__Input for this task__:
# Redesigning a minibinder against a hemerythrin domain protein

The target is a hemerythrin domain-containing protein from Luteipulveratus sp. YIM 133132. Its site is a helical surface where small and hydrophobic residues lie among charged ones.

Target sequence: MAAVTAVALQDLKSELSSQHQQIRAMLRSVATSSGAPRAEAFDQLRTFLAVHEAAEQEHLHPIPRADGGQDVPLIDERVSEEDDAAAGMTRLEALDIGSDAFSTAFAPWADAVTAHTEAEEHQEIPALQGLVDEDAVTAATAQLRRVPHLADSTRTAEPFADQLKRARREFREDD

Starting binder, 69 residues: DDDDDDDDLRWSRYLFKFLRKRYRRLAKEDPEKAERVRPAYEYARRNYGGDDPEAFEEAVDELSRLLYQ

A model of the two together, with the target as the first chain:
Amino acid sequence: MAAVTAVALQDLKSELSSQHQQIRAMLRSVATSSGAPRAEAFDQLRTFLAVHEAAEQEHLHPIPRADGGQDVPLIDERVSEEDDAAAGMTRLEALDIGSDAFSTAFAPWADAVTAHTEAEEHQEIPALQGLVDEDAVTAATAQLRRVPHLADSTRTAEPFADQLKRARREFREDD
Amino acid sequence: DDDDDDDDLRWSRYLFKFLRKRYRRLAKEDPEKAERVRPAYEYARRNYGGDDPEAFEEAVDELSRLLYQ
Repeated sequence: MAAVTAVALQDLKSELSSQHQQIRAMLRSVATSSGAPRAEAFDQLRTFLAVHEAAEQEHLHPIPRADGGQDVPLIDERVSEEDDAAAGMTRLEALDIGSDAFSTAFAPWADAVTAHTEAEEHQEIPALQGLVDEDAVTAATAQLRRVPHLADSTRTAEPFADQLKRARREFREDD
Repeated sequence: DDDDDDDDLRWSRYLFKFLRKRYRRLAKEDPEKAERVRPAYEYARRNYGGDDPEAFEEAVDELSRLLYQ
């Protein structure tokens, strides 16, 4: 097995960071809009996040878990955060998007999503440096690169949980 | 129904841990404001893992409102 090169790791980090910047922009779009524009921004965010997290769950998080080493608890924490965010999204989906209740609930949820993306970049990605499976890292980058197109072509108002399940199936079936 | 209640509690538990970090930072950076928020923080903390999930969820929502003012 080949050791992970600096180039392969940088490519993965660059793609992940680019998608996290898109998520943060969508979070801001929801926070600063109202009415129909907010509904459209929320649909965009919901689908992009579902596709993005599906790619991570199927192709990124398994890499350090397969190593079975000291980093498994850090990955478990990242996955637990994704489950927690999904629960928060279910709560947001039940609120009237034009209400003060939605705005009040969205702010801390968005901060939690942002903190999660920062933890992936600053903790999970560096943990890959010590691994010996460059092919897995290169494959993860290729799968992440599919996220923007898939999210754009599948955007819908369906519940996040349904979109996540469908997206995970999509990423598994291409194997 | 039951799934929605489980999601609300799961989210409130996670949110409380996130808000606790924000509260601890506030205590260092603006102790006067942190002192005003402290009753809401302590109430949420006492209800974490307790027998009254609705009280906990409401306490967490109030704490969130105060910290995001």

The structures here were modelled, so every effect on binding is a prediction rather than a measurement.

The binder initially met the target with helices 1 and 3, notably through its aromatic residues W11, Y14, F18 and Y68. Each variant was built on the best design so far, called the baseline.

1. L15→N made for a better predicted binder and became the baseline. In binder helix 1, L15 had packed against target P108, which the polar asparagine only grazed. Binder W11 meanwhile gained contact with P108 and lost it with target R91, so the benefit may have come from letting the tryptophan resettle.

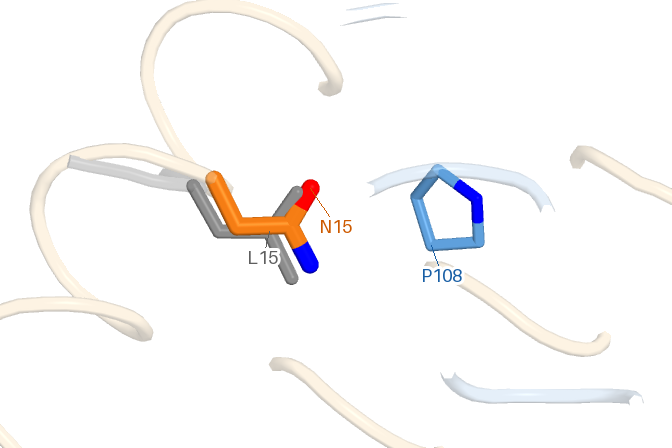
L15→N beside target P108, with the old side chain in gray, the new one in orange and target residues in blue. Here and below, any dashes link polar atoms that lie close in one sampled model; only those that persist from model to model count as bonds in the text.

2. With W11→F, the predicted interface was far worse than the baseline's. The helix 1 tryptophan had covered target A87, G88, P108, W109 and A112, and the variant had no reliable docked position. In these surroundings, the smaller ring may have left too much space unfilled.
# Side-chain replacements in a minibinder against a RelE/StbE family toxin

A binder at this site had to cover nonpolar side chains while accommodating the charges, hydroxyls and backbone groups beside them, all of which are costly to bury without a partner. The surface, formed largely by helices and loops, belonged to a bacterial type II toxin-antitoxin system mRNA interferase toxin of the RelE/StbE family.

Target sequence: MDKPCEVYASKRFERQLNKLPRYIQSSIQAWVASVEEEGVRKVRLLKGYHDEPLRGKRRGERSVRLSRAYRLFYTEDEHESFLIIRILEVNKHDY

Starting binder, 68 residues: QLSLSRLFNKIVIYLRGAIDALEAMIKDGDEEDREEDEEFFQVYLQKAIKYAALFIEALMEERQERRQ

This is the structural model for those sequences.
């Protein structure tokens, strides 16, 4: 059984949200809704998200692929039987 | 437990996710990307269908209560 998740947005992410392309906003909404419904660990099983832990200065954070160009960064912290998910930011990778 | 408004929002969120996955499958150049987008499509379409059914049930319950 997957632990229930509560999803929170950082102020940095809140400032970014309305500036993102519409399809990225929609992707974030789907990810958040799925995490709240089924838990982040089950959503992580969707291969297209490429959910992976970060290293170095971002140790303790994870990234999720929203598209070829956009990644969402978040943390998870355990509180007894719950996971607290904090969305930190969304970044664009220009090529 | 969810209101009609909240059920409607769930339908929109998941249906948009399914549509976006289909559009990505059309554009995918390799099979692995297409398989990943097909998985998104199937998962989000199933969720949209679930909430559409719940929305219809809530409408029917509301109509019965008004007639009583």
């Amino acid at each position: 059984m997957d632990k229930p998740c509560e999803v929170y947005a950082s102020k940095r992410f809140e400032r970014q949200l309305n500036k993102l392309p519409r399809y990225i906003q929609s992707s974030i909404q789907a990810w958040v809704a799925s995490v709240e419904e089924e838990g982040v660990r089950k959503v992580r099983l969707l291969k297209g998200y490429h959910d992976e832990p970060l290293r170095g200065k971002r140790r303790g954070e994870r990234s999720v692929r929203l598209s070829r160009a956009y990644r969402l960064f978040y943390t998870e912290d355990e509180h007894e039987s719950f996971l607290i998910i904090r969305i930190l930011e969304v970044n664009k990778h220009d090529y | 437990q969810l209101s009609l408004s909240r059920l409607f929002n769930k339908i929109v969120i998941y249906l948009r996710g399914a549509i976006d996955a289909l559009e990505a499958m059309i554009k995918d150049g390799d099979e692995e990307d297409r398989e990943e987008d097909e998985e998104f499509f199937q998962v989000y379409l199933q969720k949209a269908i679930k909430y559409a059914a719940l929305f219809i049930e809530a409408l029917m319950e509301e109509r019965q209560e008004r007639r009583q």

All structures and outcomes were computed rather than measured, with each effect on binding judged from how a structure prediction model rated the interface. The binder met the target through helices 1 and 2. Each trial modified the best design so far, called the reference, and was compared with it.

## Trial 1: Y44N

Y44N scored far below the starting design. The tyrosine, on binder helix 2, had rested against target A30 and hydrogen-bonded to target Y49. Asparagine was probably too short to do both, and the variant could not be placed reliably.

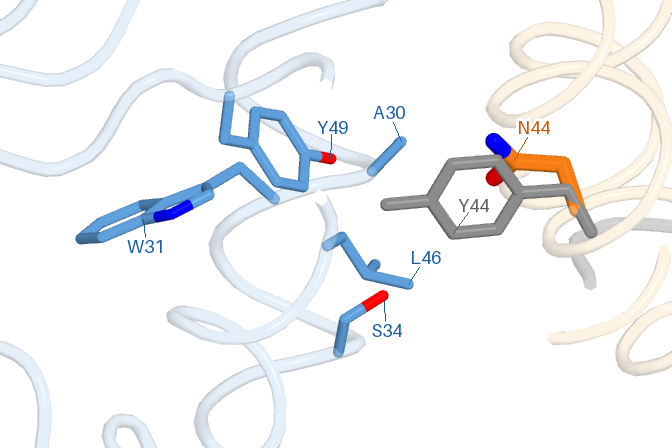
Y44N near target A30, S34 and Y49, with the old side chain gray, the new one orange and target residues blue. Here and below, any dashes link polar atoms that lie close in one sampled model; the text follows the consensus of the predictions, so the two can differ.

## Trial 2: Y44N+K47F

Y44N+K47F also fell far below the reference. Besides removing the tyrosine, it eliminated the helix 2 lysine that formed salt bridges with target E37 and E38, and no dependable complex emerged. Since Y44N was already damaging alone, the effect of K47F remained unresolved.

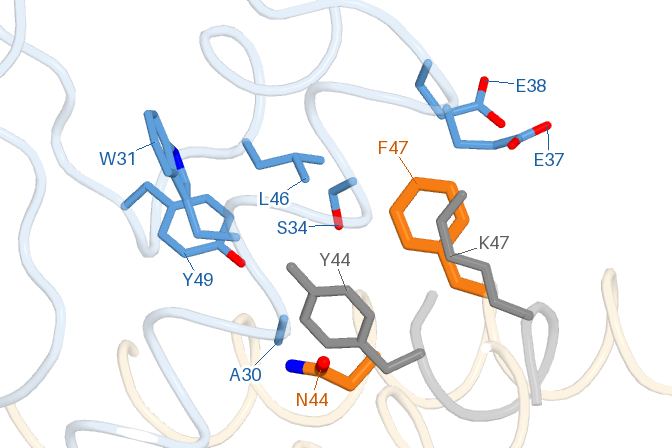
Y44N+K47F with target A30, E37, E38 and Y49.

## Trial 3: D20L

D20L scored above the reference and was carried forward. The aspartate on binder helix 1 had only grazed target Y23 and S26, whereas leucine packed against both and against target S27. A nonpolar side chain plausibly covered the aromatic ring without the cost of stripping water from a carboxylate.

__Required work__: In the listing above, find the line with "This is the" and the line with "16, 4: 059984949200809704998200692929039987", then print exactly those two lines and every line between them, and nothing more.

__Completed exercise__:
This is the structural model for those sequences.
């Protein structure tokens, strides 16, 4: 059984949200809704998200692929039987 | 437990996710990307269908209560 998740947005992410392309906003909404419904660990099983832990200065954070160009960064912290998910930011990778 | 408004929002969120996955499958150049987008499509379409059914049930319950 997957632990229930509560999803929170950082102020940095809140400032970014309305500036993102519409399809990225929609992707974030789907990810958040799925995490709240089924838990982040089950959503992580969707291969297209490429959910992976970060290293170095971002140790303790994870990234999720929203598209070829956009990644969402978040943390998870355990509180007894719950996971607290904090969305930190969304970044664009220009090529 | 969810209101009609909240059920409607769930339908929109998941249906948009399914549509976006289909559009990505059309554009995918390799099979692995297409398989990943097909998985998104199937998962989000199933969720949209679930909430559409719940929305219809809530409408029917509301109509019965008004007639009583």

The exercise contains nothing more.